Source: The New York Times

In the fall of 2014, Oprah Winfrey ran a “transformative two-day live event,” a traveling roadshow that was held in eight cities around the country. For this interactive revival-tent experience, she was joined by her “handpicked life trailblazers,” authors and personalities whose work she considered essential for the theme of the roadshow, “The Life You Want.”

The trailblazers included, among others, Iyanla Vanzant, a spiritual teacher of New Thought, a 19th-century movement with links to Christian Science that emphasizes the idea of God as “infinite intelligence” and the human capacity to think our way toward godlike power … Rob Bell, an erstwhile evangelical megachurch pastor who has reinvented himself as an itinerant preacher of the vaguest sort of Christianity … Elizabeth Gilbert, author of “Eat Pray Love,” the megaselling memoir about finding religious ecstasy in India (as well as great pasta in Italy and a hot romance in Bali) … Mark Nepo, the poet-philosopher author of “The Book of Awakening” and other tracts on the spirituality of the everyday … and of course Deepak Chopra, the aging prince of the New Age.

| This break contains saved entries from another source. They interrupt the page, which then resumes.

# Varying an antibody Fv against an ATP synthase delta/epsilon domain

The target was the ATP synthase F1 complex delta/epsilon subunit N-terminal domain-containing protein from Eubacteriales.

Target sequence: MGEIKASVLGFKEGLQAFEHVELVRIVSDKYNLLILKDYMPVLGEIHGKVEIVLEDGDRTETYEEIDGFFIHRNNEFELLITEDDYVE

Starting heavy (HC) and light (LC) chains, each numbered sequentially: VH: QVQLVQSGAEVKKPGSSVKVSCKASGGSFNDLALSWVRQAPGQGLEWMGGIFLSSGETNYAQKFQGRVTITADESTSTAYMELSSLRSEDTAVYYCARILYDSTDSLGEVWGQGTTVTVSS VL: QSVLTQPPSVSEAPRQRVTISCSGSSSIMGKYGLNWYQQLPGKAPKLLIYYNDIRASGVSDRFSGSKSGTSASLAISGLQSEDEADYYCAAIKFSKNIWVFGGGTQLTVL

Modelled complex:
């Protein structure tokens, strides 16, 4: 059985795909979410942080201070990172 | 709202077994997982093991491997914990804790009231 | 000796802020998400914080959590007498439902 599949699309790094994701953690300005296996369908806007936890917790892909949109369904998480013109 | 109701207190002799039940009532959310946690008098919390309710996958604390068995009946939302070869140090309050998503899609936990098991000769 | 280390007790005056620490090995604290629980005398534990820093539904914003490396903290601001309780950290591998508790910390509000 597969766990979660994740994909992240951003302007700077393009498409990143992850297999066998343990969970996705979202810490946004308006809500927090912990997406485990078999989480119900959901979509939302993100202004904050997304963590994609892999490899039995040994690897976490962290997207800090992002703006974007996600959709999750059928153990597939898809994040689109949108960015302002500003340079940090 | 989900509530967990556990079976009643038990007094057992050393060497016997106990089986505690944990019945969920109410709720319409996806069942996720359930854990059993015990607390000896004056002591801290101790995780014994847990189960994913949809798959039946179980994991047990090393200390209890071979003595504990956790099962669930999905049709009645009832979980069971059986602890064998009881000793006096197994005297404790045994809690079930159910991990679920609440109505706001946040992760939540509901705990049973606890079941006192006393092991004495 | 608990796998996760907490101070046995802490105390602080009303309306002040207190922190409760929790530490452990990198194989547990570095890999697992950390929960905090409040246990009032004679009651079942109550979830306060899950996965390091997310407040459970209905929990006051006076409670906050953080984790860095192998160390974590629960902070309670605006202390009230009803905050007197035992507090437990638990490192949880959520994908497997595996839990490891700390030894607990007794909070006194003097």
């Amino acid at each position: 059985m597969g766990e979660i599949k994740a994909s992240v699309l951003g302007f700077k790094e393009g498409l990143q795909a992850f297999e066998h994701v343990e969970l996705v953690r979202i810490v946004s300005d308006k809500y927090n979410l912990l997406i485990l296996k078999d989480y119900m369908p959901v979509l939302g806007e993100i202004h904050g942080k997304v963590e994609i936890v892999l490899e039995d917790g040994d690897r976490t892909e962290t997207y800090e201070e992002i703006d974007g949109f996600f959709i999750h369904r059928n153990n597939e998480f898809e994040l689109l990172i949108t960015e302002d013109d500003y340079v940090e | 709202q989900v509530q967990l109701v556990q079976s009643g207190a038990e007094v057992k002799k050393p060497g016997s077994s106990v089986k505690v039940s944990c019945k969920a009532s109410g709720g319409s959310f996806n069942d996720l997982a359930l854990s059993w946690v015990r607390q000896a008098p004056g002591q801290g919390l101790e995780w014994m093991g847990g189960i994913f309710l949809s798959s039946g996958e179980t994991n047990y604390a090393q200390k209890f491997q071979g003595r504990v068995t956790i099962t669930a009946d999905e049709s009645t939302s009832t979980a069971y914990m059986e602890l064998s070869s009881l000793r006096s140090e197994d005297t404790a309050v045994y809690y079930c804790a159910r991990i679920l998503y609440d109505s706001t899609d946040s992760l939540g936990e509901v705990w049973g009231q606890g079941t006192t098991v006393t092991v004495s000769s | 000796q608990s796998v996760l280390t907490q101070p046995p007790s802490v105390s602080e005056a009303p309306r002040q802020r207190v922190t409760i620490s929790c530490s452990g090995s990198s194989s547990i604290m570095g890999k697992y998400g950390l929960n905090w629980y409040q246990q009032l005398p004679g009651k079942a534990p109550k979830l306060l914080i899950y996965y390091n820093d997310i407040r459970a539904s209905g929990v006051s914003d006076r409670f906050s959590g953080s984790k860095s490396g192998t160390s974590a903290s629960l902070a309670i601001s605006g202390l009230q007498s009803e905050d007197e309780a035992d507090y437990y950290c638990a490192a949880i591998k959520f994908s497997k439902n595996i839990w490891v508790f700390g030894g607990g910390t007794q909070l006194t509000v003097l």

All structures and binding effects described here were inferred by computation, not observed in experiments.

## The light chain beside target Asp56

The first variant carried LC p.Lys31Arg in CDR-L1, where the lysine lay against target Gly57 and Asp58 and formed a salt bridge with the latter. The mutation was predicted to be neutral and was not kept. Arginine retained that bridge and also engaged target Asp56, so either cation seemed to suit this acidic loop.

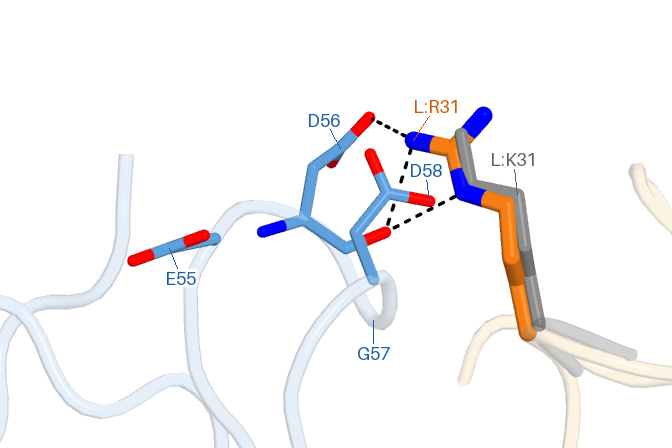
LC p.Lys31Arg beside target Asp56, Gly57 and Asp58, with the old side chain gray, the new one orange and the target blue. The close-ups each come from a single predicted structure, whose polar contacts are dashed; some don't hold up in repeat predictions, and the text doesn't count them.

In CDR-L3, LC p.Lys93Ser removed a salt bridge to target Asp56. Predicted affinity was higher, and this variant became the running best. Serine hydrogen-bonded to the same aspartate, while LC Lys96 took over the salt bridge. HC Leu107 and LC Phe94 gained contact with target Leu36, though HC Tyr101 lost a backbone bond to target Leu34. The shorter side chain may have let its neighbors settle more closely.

I list these figures and their theologies because in all the thousands of words that the political press has written about Oprah since her Golden Globes speech on Sunday night invited 2020 presidential speculation, there has not been nearly enough focus on the most important aspect of Oprah’s public persona, the crucial and fascinating role she really occupies in American life.

We’ve heard about Oprah the entrepreneur, Oprah the celebrity, Oprah the champion of holistic medicine and the enabler of anti-vaccine paranoia, even Oprah the neoliberal (don’t ask). But though she is entrepreneurial and rich, Oprah is not Jeff Bezos; though she is famous, she is not the Rock; though she has elevated various dubious approaches to wellness, she is not Gwyneth Paltrow.